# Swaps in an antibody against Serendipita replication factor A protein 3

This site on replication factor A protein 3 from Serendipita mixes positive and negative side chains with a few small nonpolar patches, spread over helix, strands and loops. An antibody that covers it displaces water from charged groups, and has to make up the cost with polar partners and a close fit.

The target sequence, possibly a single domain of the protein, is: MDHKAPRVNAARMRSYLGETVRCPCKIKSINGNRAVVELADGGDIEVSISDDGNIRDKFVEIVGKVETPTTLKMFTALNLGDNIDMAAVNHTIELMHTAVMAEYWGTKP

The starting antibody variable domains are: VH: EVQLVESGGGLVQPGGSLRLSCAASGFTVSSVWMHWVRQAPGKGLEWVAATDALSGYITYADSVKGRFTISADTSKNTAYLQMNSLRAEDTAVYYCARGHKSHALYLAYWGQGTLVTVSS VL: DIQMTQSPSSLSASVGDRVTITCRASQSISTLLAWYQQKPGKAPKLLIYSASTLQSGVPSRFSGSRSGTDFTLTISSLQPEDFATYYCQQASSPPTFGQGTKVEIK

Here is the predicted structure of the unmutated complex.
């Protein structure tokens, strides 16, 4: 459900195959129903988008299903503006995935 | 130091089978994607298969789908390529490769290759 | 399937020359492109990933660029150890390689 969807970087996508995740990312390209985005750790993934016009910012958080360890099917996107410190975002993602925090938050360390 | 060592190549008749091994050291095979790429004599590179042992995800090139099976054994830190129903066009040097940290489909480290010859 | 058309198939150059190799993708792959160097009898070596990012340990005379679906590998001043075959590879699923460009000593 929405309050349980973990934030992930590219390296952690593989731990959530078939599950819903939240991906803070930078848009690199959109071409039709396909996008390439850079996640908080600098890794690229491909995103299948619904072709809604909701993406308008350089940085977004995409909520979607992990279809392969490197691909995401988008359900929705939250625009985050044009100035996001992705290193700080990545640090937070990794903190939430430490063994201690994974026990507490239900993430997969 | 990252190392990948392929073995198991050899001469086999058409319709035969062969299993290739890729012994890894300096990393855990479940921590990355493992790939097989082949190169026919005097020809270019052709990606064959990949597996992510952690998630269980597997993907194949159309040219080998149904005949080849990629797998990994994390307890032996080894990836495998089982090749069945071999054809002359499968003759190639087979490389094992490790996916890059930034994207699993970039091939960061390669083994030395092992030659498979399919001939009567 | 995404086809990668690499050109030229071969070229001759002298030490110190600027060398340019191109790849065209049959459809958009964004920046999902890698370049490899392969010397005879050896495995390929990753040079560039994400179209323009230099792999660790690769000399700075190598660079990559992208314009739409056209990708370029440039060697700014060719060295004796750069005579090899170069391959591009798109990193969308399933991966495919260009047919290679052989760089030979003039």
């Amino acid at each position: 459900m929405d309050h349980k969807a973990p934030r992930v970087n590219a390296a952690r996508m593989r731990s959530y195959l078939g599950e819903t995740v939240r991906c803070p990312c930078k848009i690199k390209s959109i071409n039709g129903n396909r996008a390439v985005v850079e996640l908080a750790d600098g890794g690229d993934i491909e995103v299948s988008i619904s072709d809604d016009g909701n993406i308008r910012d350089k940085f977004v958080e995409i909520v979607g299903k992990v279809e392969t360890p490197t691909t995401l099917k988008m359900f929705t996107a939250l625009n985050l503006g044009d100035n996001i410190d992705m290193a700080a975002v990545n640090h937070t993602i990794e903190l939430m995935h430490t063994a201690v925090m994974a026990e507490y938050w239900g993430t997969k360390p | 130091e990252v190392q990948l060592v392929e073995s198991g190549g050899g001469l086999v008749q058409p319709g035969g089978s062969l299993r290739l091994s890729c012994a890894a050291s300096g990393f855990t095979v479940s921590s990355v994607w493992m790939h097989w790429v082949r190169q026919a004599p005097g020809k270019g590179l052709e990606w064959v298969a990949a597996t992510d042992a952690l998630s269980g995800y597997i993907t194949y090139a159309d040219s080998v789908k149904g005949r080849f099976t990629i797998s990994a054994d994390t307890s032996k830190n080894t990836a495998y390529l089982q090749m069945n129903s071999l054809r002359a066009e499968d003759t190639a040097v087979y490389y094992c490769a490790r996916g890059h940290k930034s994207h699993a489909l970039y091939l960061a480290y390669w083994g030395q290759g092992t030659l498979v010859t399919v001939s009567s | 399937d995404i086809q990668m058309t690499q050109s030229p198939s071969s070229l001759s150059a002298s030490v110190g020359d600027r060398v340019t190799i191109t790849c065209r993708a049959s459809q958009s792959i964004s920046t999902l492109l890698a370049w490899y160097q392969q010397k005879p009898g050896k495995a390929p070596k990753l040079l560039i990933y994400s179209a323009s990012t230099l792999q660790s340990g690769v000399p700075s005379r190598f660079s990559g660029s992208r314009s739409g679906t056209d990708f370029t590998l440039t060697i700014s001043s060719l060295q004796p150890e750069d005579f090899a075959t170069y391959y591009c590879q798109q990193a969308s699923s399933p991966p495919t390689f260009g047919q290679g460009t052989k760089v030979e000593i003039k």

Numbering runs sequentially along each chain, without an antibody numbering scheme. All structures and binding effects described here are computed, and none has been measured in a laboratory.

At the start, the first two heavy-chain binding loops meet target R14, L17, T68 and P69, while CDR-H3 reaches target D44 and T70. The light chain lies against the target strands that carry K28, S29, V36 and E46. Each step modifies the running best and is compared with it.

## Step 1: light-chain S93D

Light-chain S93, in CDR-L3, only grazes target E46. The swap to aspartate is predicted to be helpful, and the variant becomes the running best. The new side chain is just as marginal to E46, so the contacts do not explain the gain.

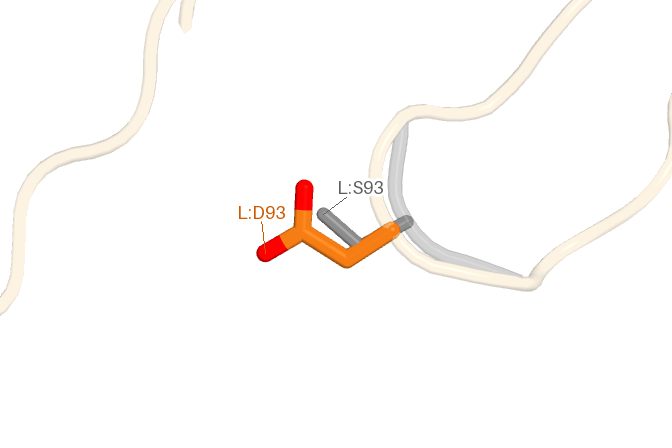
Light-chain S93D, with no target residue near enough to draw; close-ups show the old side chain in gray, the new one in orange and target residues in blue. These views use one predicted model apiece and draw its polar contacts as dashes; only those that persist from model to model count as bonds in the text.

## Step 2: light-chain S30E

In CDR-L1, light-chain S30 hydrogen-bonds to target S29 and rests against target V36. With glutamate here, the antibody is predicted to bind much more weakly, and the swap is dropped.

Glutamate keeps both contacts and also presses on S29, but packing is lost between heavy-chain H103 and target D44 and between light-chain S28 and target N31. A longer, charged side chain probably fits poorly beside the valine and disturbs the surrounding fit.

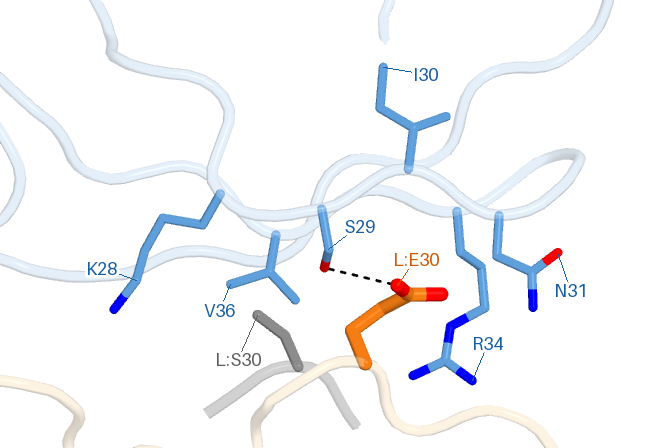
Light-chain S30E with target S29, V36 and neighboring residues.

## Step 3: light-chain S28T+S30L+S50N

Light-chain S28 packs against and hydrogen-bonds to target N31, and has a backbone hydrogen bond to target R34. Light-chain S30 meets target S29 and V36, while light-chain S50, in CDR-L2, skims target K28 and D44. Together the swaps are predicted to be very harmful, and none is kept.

▶ [GOAL OF THE EXERCISE]
Where the line containing "## Step 2: light-chain S30E" appears in the entries above, start there and set down every line exactly through the last one, inclusive; omit pictures.

▶ [YOUR SOLUTION]
## Step 2: light-chain S30E

In CDR-L1, light-chain S30 hydrogen-bonds to target S29 and rests against target V36. With glutamate here, the antibody is predicted to bind much more weakly, and the swap is dropped.

Glutamate keeps both contacts and also presses on S29, but packing is lost between heavy-chain H103 and target D44 and between light-chain S28 and target N31. A longer, charged side chain probably fits poorly beside the valine and disturbs the surrounding fit.

Light-chain S30E with target S29, V36 and neighboring residues.

## Step 3: light-chain S28T+S30L+S50N

Light-chain S28 packs against and hydrogen-bonds to target N31, and has a backbone hydrogen bond to target R34. Light-chain S30 meets target S29 and V36, while light-chain S50, in CDR-L2, skims target K28 and D44. Together the swaps are predicted to be very harmful, and none is kept.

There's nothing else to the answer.